CAREER: Joint Topographic Imaging and Materials Characterization using Atomic Force Microscopy - a Systems Approach

职业：使用原子力显微镜进行联合形貌成像和材料表征 - 一种系统方法

• 批准号: 1149860
• 负责人: Aditya Ramamoorthy
• 金额: $ 41.37万
• 依托单位: Iowa State University
• 依托单位国家: 美国
• 项目类别: Continuing Grant
• 财政年份: 2012
• 资助国家: 美国
• 起止时间: 2012-03-01 至 2018-02-28
• 项目状态: 已结题
• 来源: https://www.nsf.gov/awardsearch/showAward?AWD_ID=1149860&HistoricalAwards=false
• 关键词: CAREER; Joint; Topographic; Imaging; Materials

The atomic force microscope (AFM) is an instrument that allows the interrogation and manipulation of matter at the atomic scale and has revolutionized science and engineering. AFM based nano-interrogation includes, topographic imaging where one is interested in recreating an image of a sample, and material characterization where one wishes to determine intrinsic material properties. The primary drawback of AFMs is their low speed especially when interrogating soft matter, e.g., polymers and biological samples.
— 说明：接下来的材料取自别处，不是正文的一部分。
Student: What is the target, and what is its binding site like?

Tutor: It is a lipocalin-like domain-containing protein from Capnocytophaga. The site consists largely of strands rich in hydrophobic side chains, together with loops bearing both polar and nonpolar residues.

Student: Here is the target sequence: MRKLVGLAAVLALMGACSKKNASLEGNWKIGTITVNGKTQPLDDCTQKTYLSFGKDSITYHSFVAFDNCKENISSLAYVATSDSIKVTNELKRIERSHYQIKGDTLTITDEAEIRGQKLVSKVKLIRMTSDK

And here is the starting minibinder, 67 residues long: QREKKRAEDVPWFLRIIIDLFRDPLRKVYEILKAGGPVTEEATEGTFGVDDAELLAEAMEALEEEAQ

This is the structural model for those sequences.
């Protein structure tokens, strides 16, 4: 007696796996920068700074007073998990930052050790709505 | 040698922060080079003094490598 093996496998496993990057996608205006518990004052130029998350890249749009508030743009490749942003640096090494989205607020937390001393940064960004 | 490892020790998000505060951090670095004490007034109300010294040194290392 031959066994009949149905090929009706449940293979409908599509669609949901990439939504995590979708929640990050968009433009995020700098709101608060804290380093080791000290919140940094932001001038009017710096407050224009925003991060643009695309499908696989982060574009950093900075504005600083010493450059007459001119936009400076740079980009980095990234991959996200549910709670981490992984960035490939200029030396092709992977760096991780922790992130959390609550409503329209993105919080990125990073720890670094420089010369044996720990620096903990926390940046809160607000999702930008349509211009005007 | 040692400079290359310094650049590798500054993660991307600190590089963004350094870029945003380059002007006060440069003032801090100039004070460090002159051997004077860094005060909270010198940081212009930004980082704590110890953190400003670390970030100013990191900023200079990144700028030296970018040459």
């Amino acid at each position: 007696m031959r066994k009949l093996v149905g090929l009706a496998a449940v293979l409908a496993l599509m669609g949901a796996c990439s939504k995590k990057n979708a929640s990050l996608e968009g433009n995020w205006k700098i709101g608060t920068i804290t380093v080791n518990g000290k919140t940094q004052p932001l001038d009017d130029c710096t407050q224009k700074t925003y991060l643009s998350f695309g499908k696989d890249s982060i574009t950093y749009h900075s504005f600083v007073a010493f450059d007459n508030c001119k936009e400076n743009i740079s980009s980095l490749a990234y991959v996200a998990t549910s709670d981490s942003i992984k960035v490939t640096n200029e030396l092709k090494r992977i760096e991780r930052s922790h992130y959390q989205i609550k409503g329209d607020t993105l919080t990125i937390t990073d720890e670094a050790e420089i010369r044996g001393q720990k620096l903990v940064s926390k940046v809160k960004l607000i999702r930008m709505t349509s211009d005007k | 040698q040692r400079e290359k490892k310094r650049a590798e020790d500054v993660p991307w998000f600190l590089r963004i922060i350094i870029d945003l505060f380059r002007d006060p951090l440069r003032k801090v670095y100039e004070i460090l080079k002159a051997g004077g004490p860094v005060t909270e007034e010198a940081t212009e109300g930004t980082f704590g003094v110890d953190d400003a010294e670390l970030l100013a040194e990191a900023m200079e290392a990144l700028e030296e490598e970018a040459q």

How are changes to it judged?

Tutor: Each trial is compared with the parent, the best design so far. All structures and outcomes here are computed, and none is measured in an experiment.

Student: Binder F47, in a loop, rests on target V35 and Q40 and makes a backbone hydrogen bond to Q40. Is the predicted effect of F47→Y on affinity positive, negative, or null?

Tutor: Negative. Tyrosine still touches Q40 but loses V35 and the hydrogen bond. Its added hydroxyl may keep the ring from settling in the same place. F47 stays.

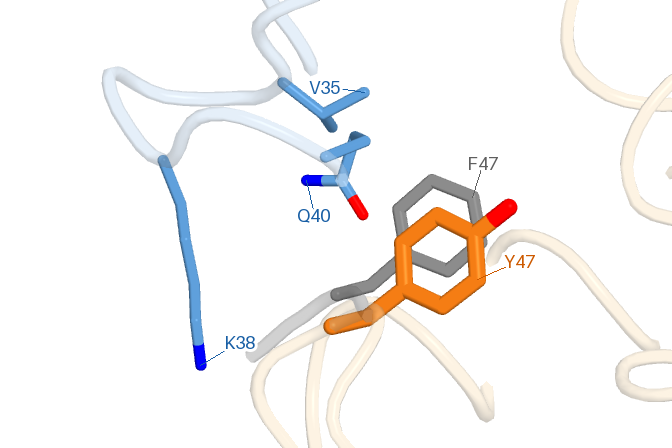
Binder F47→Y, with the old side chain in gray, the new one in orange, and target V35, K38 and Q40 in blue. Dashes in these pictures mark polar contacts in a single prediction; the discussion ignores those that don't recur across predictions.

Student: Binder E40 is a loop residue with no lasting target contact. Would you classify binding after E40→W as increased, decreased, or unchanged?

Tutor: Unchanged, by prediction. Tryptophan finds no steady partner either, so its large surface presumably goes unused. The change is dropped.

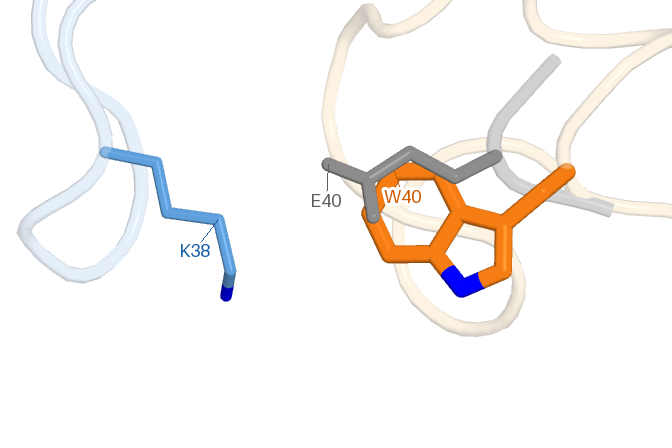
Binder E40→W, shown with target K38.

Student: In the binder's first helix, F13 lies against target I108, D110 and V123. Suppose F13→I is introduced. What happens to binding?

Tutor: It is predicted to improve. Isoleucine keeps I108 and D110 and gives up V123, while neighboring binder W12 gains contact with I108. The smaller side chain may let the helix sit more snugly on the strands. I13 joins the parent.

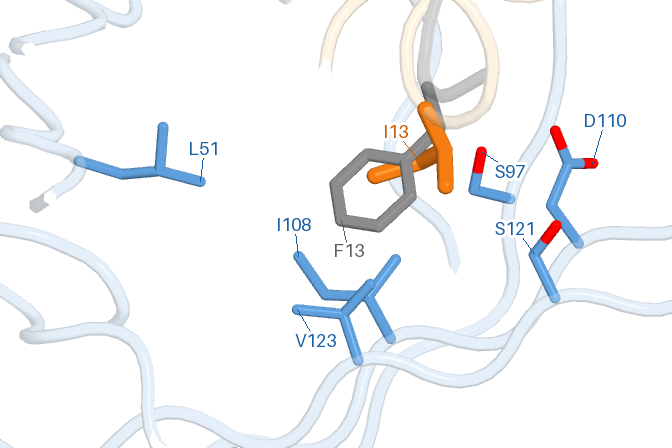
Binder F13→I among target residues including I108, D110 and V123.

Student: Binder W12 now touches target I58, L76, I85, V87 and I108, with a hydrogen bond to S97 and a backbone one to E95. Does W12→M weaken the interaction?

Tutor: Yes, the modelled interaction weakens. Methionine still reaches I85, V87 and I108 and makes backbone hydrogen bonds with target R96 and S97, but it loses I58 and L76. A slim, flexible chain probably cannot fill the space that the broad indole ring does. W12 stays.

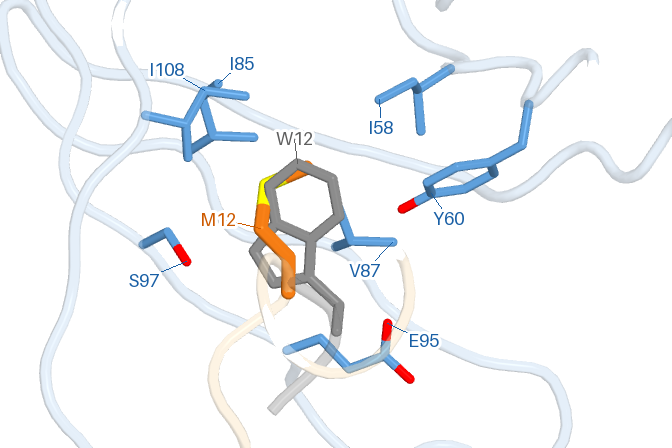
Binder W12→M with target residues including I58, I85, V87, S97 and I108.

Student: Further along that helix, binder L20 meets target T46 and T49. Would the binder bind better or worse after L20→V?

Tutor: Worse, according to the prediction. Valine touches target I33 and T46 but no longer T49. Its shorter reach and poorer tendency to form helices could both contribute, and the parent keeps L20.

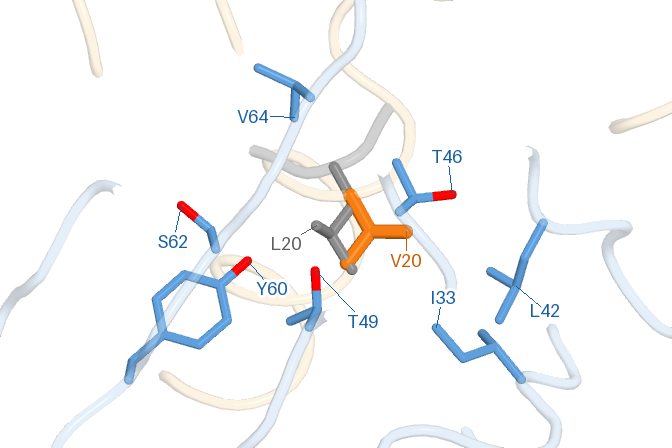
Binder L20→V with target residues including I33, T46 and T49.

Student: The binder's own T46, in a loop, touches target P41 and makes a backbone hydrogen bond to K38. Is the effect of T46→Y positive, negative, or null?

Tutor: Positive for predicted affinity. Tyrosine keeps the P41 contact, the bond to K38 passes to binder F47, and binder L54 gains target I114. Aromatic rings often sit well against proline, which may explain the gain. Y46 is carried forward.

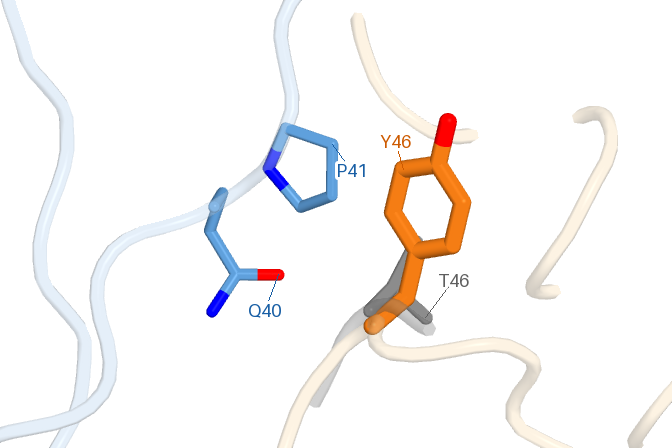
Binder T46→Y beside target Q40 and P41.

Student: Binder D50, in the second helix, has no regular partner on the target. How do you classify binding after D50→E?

This research involves the study of advanced signal processing algorithms that will allow simultaneous topographic imaging and materials characterization at ultra-high speeds and high fidelity. This will significantly accelerate the knowledge discovery process in domains such as material science, where the focus is often on fast evaluation of new materials. The investigator will promote cross-fertilization of ideas between the signal processing and the AFM communities by organizing joint workshops. The findings will be integrated into the curriculum via lab components and modules.The AFM uses a cantilever with a sharp tip that deflects based on inter-atomic forces; interrogation is performed by sensing and interpreting this deflection signal. This research focuses on the dynamic mode operation (the preferred mode for interrogating soft material), where the cantilever is typically excited sinusoidally and gently taps the medium. Current methods work by analyzing the steady state cantilever trajectory and are fundamentally limited in speed by the time-constants of the cantilever dynamics. This research will study order-of-magnitude improvements in speed by leveraging (a) the systems viewpoint and (b) newer AFM techniques such as multi-frequency excitation. Signal processing algorithms for simultaneously detecting topographic features and/or material property changes will be studied and exhaustively tested on experimental data.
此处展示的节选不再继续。